Intel's response to Texas Instrument's successful TMS 1000 MCU was the MCS-48 series, with the 8048, 8035, and 8748 being the first models released in 1976. The 8048 has 1 KB of ROM and 64 bytes of RAM. It is an 8-bit design with a Harvard architecture (split code/data memory), introducing a native word size of 8 bits and interrupt support (two single-level) and is compatible with 8080/8085 peripherals, making it a highly versatile MCU. The advantage of wider ALU and register word sizes is still perceivable today, where for example a 32 bit addition is sequentially executed on an 8 bit MCU as a series of 8 bit additions with carry.

The MCS-48 features over 96 instructions, most of them a single byte in length, and allows for external memory to be added in addition to the internal memory. In a community effort, available information on the MCS-48 family has been compiled and released at https://devsaurus.github.io/mcs-48/mcs-48.pdf .

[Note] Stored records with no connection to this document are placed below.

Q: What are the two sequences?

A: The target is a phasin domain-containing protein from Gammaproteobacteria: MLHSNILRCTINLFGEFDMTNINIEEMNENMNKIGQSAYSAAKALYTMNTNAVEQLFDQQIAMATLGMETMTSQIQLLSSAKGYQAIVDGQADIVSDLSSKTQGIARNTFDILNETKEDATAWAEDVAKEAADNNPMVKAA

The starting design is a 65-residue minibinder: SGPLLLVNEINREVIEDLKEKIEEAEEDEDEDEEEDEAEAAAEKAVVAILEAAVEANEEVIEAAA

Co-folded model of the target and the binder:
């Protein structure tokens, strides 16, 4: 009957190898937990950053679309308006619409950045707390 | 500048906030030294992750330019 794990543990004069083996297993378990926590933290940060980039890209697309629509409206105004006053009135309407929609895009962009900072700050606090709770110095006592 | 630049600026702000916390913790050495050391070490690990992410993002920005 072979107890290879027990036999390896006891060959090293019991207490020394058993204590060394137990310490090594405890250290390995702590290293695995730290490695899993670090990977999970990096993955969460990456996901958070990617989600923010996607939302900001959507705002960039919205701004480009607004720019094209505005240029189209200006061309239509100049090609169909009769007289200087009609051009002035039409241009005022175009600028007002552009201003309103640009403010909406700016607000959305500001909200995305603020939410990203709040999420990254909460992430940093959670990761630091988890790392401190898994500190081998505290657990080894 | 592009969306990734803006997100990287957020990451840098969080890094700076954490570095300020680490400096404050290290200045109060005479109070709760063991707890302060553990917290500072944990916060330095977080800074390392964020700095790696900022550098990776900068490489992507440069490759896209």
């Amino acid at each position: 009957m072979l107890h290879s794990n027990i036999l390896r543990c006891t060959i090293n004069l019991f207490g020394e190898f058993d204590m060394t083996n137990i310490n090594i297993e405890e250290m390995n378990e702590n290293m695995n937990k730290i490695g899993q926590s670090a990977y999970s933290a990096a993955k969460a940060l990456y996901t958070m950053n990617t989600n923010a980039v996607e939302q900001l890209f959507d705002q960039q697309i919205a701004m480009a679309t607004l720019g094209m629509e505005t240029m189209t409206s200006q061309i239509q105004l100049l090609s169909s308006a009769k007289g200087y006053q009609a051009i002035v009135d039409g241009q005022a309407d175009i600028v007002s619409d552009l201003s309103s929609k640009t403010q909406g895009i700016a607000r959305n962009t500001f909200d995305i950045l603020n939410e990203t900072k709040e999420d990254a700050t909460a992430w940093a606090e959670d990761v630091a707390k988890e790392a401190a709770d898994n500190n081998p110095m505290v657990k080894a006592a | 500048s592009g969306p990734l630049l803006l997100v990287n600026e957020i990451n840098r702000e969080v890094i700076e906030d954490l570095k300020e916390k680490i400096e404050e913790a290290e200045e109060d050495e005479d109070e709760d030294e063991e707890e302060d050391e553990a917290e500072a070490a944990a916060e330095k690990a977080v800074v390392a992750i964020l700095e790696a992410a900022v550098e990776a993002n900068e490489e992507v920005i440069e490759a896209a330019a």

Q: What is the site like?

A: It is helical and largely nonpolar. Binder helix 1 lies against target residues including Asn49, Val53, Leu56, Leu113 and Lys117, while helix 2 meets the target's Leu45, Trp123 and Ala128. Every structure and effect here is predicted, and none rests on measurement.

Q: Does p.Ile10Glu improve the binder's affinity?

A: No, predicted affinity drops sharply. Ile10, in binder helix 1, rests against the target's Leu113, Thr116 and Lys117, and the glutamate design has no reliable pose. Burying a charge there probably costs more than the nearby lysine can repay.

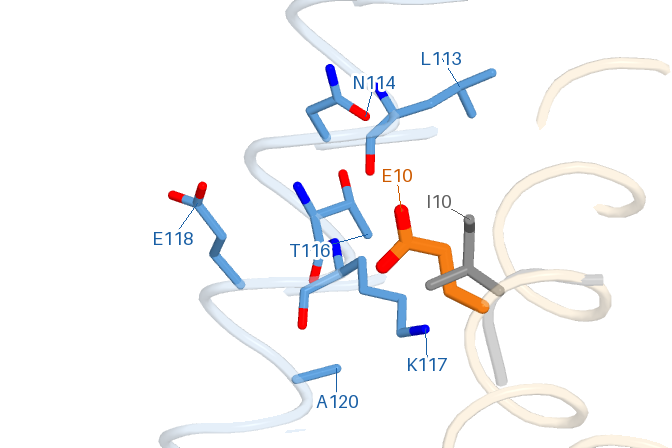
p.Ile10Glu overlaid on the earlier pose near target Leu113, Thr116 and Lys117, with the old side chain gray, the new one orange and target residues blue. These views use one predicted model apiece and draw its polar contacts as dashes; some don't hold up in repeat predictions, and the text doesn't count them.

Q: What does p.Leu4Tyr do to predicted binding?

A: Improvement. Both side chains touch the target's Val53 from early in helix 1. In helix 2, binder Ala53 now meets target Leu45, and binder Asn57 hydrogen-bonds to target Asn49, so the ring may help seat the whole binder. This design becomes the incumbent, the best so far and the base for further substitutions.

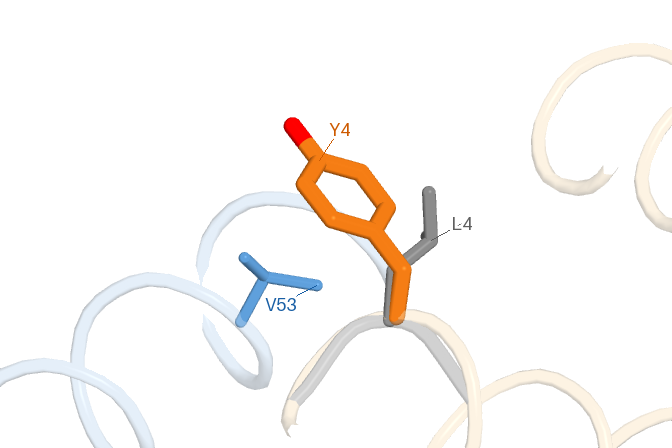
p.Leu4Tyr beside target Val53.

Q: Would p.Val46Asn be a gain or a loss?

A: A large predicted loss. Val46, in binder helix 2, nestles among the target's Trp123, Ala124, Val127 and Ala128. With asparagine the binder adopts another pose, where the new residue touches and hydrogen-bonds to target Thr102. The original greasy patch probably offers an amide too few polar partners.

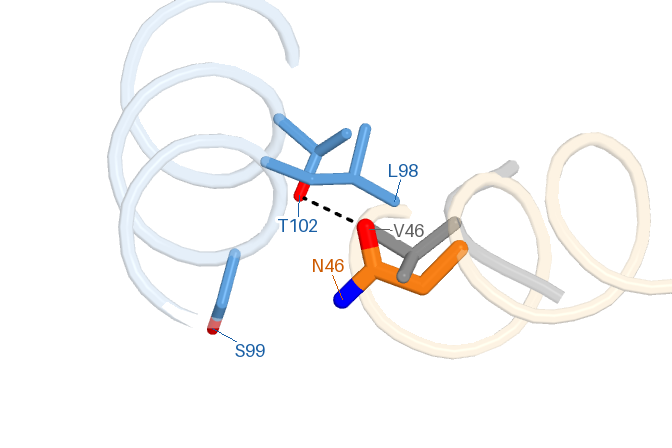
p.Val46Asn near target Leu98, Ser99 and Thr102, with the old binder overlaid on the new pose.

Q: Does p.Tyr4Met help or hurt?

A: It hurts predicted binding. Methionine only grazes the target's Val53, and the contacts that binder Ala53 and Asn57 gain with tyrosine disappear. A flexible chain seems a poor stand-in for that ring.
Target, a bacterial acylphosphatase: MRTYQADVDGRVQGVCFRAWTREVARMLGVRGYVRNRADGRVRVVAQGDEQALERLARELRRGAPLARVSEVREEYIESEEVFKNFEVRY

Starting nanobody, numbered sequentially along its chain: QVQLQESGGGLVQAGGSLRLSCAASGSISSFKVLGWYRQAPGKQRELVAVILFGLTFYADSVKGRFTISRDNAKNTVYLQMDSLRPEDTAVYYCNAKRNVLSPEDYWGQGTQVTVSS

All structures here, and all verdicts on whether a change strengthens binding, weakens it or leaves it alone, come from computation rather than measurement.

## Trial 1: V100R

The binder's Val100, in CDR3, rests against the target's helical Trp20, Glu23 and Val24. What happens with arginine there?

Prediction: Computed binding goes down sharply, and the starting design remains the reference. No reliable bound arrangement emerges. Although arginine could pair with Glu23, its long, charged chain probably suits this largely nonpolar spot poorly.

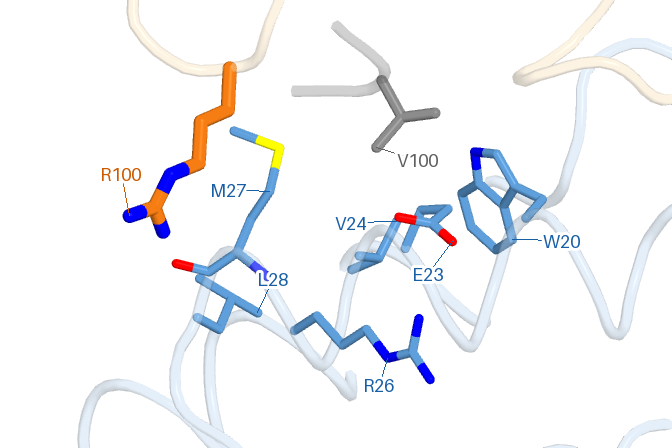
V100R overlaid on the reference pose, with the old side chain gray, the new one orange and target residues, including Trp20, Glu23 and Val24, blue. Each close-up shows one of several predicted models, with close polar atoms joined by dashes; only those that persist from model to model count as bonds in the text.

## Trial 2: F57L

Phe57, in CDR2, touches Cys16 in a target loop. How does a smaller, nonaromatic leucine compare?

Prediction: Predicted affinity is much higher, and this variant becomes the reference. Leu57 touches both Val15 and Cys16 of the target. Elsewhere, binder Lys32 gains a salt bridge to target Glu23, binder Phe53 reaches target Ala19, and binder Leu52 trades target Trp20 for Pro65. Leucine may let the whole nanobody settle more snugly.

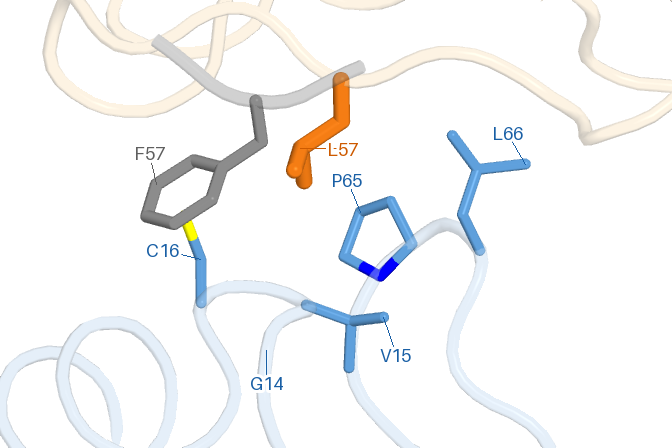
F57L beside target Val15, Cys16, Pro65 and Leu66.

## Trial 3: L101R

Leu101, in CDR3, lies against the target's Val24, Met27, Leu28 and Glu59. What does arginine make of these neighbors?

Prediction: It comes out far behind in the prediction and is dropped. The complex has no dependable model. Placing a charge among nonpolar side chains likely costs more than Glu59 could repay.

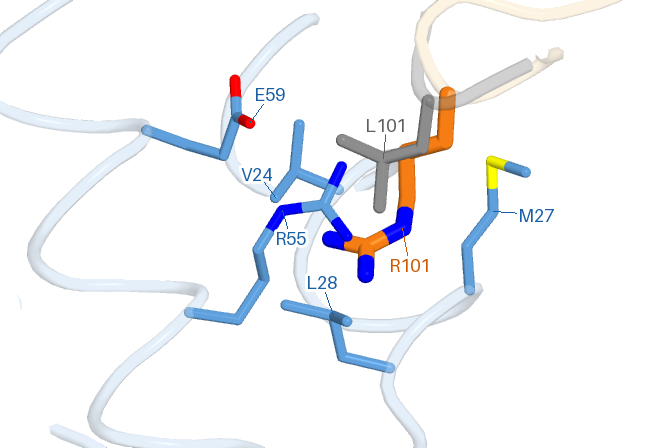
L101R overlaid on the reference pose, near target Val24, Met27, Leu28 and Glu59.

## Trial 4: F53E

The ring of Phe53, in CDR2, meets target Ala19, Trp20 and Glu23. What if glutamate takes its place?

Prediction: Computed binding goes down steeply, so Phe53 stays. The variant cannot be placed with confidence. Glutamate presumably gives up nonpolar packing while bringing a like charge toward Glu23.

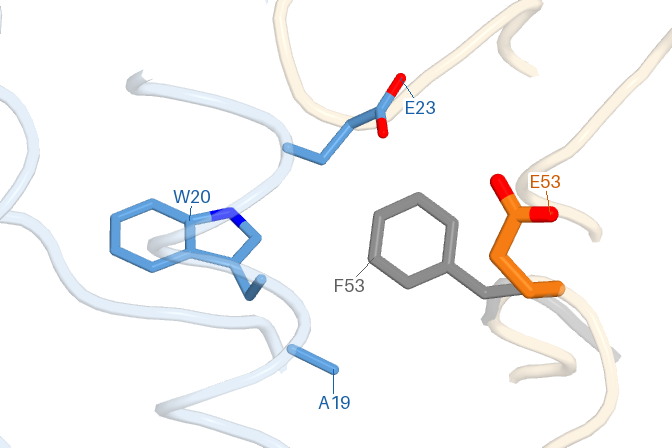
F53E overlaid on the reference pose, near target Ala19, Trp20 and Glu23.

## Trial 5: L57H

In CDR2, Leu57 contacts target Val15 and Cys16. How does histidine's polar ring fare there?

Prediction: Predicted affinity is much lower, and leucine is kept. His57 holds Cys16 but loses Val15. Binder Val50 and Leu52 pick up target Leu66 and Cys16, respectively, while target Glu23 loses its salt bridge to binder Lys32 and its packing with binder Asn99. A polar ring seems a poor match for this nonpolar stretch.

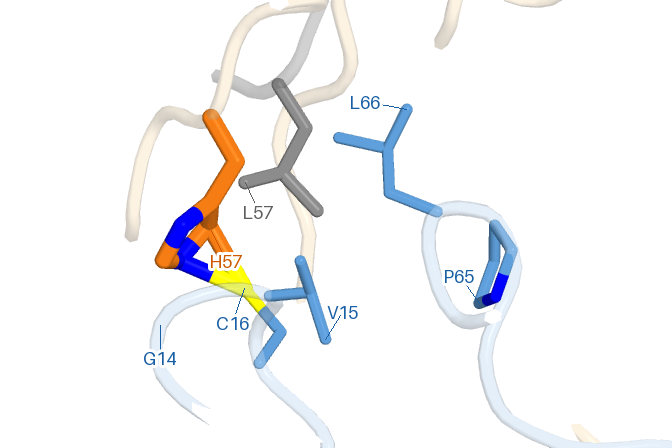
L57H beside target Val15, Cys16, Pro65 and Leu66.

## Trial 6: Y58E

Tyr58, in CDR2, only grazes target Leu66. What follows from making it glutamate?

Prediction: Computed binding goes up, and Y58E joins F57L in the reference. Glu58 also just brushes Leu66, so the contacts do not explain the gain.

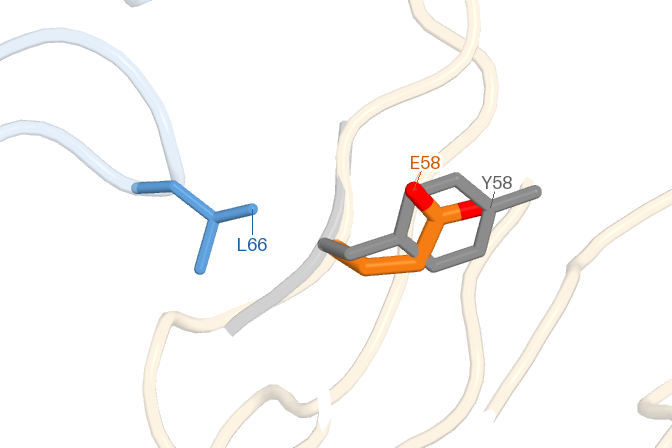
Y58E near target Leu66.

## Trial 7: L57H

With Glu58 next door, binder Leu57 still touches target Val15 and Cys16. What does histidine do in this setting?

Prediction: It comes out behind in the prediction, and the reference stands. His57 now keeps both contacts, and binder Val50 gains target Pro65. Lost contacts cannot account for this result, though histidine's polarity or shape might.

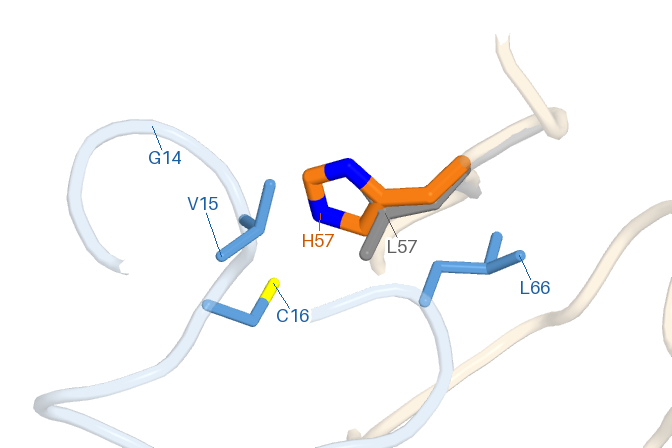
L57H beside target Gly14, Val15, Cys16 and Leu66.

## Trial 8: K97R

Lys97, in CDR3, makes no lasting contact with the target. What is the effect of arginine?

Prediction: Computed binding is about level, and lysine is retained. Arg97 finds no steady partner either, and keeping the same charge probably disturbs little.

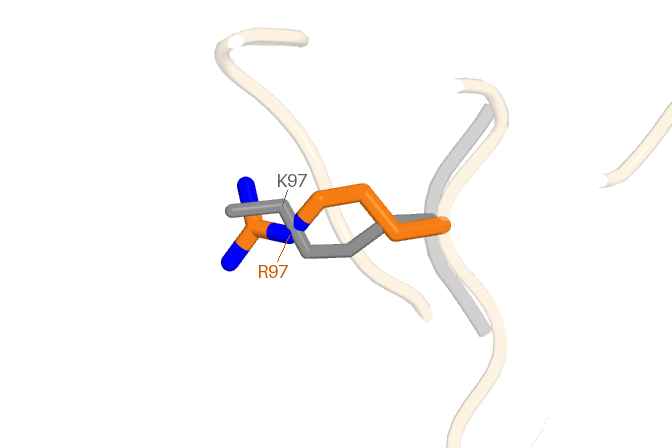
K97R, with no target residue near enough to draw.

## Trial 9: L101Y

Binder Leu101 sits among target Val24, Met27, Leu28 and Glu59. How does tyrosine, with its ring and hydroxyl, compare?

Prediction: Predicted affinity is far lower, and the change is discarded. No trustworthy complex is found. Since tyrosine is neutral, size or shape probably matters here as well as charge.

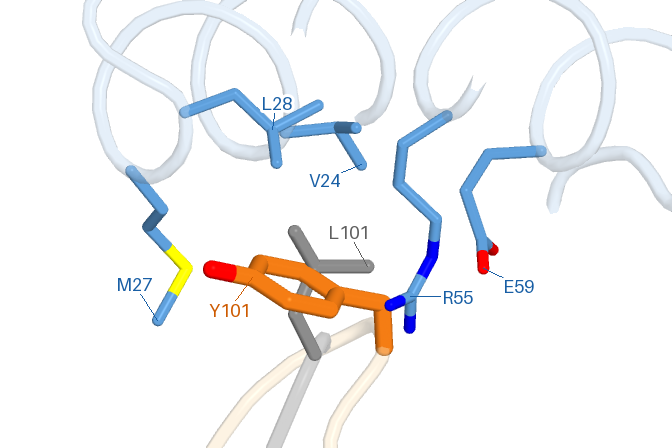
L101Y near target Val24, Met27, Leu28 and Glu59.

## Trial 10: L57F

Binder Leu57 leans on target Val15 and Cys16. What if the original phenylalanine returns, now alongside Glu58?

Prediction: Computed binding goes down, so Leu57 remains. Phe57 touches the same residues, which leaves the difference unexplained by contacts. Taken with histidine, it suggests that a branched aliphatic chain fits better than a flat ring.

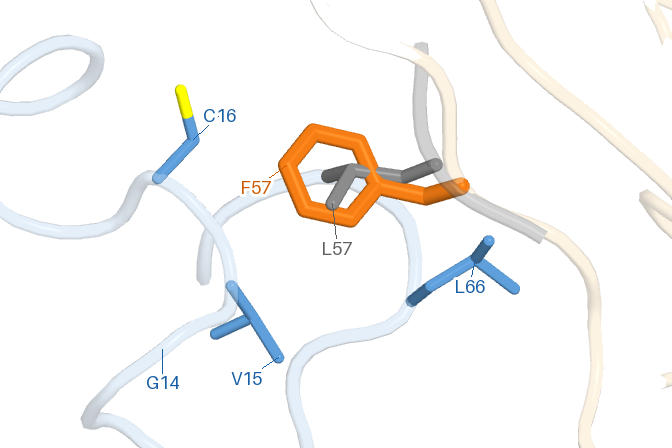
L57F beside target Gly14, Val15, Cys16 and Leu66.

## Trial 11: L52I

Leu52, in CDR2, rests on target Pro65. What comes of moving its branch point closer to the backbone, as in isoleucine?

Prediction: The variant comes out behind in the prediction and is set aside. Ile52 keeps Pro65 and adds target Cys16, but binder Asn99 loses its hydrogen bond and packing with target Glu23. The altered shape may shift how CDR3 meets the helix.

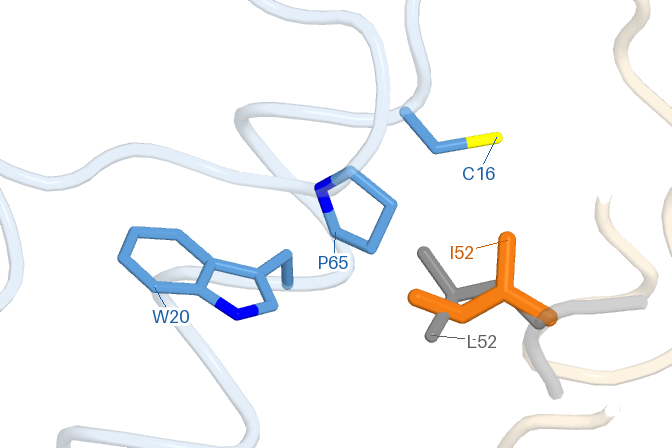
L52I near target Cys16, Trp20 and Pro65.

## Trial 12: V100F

Here we consider the simplicity of the MCS-48 functional block diagram and compare it to that of its successors as follows:

Even for a design that was introduced just a few years after the TMS 1000, the rapid evolution of MCU designs is evident. Since MCU design evolved alongside popular CPU designs of the time, including the 6502, its 16-bit version, and what would eventually become the M68K processor family, there are many similarities to be found.

Due to its flexible design, it remained popular and in production until the 1990s, until the MCS-51 (8051) series gradually replaced it. See the next section for more details on the 8051.

The MCS-48 was used in the keyboard of the original IBM PC as its controller. It was also used with the 80286 and 80386 to perform A20 line gating and reset functions in the case of the former. Later PCs would integrate these features into Super I/O devices.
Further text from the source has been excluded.